§ What is required
Of the entries below, copy only those lines that contain the word "here".

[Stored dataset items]
______________________________
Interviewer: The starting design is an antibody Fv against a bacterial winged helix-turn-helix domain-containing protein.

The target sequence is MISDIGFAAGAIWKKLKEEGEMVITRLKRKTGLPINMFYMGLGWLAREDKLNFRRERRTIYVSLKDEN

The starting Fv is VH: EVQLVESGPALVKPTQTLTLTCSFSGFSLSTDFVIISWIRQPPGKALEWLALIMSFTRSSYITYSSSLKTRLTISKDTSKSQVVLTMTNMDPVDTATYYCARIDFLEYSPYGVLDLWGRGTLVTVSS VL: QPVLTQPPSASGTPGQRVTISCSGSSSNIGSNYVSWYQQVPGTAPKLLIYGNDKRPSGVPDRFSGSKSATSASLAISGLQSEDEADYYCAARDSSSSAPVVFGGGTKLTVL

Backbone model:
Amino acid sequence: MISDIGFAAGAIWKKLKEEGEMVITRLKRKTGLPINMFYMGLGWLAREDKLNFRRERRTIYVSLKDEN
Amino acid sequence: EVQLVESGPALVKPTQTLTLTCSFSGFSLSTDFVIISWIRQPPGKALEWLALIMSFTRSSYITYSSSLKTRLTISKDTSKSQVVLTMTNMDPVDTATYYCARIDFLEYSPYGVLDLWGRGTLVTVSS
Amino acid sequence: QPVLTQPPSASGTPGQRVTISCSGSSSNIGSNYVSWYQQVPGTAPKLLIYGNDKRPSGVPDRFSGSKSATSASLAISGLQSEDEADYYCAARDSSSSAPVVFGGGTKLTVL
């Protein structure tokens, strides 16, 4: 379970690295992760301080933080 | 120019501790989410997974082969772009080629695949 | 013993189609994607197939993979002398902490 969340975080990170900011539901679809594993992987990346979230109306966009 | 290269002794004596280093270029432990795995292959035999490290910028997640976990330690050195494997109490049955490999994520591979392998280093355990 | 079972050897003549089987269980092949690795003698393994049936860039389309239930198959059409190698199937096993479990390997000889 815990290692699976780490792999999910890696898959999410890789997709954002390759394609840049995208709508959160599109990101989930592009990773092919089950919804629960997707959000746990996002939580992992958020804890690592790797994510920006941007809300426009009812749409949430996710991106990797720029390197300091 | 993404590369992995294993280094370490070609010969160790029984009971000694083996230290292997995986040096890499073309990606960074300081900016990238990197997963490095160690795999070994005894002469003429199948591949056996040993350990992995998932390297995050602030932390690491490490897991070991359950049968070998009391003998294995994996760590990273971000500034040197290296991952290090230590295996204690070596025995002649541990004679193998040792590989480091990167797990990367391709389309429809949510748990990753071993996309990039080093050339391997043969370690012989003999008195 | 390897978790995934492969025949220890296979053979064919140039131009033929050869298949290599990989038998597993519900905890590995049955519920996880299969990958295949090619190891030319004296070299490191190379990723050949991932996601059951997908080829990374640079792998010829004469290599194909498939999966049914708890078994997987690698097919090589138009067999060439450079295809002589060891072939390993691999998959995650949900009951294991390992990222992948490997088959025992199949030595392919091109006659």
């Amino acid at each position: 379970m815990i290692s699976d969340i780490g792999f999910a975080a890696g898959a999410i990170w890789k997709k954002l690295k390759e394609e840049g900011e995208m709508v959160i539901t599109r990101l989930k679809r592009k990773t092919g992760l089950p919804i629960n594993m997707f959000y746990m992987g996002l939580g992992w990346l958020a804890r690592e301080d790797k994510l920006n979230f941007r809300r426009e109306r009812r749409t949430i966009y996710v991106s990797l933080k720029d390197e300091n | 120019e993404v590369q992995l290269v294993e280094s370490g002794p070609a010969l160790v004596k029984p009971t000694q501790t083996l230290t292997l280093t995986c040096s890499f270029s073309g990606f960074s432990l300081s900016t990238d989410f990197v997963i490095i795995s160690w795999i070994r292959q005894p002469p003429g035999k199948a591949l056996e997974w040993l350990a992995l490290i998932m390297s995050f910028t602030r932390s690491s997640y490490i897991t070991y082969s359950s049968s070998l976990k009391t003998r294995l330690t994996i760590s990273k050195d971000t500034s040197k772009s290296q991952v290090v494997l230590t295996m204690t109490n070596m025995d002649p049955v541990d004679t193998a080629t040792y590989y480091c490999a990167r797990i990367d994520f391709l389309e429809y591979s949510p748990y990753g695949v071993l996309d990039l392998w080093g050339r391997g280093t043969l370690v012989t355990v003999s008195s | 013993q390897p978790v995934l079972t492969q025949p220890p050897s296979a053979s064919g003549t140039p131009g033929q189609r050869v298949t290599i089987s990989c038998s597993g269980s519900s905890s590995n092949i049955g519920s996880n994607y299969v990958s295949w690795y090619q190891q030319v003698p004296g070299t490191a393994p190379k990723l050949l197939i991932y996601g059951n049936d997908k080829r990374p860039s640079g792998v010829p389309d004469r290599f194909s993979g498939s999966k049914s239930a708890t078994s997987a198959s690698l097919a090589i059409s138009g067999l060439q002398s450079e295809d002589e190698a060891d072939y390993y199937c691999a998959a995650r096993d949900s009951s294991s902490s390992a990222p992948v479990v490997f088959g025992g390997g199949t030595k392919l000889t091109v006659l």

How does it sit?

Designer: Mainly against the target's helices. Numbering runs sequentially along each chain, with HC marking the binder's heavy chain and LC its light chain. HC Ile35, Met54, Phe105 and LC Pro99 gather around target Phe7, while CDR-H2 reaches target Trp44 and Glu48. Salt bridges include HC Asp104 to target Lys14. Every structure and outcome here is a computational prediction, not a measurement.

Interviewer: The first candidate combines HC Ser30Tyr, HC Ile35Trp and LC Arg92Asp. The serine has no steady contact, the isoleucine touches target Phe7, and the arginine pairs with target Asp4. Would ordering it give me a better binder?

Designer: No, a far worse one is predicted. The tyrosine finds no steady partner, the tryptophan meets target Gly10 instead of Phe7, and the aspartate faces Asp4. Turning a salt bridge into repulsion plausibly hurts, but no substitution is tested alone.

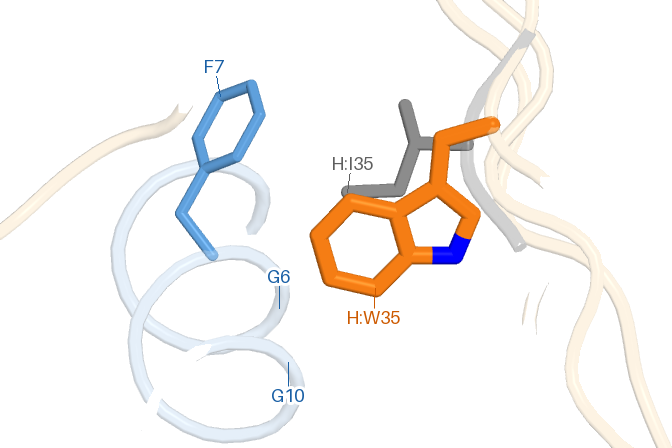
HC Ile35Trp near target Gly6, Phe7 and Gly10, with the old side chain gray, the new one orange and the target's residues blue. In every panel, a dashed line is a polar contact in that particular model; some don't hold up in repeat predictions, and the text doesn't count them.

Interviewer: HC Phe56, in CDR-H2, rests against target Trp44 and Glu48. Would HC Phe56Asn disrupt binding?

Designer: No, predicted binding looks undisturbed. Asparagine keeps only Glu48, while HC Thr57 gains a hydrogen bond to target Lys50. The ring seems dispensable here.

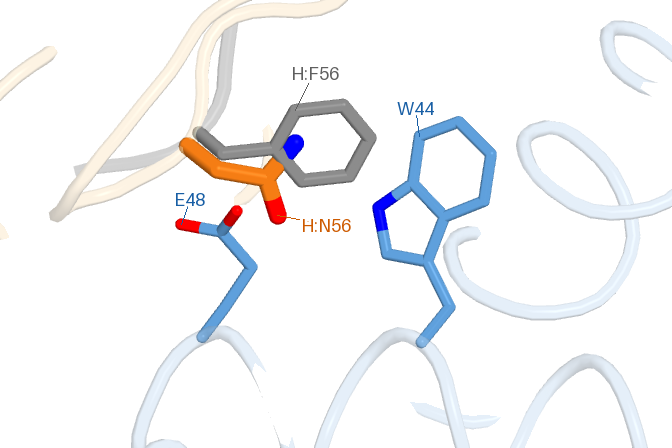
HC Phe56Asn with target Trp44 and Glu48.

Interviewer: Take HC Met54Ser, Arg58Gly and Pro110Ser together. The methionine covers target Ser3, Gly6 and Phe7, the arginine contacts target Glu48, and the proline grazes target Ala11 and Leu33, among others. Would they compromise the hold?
______________________________
§ Answer box
Designer: Mainly against the target's helices. Numbering runs sequentially along each chain, with HC marking the binder's heavy chain and LC its light chain. HC Ile35, Met54, Phe105 and LC Pro99 gather around target Phe7, while CDR-H2 reaches target Trp44 and Glu48. Salt bridges include HC Asp104 to target Lys14. Every structure and outcome here is a computational prediction, not a measurement.
Designer: No, predicted binding looks undisturbed. Asparagine keeps only Glu48, while HC Thr57 gains a hydrogen bond to target Lys50. The ring seems dispensable here.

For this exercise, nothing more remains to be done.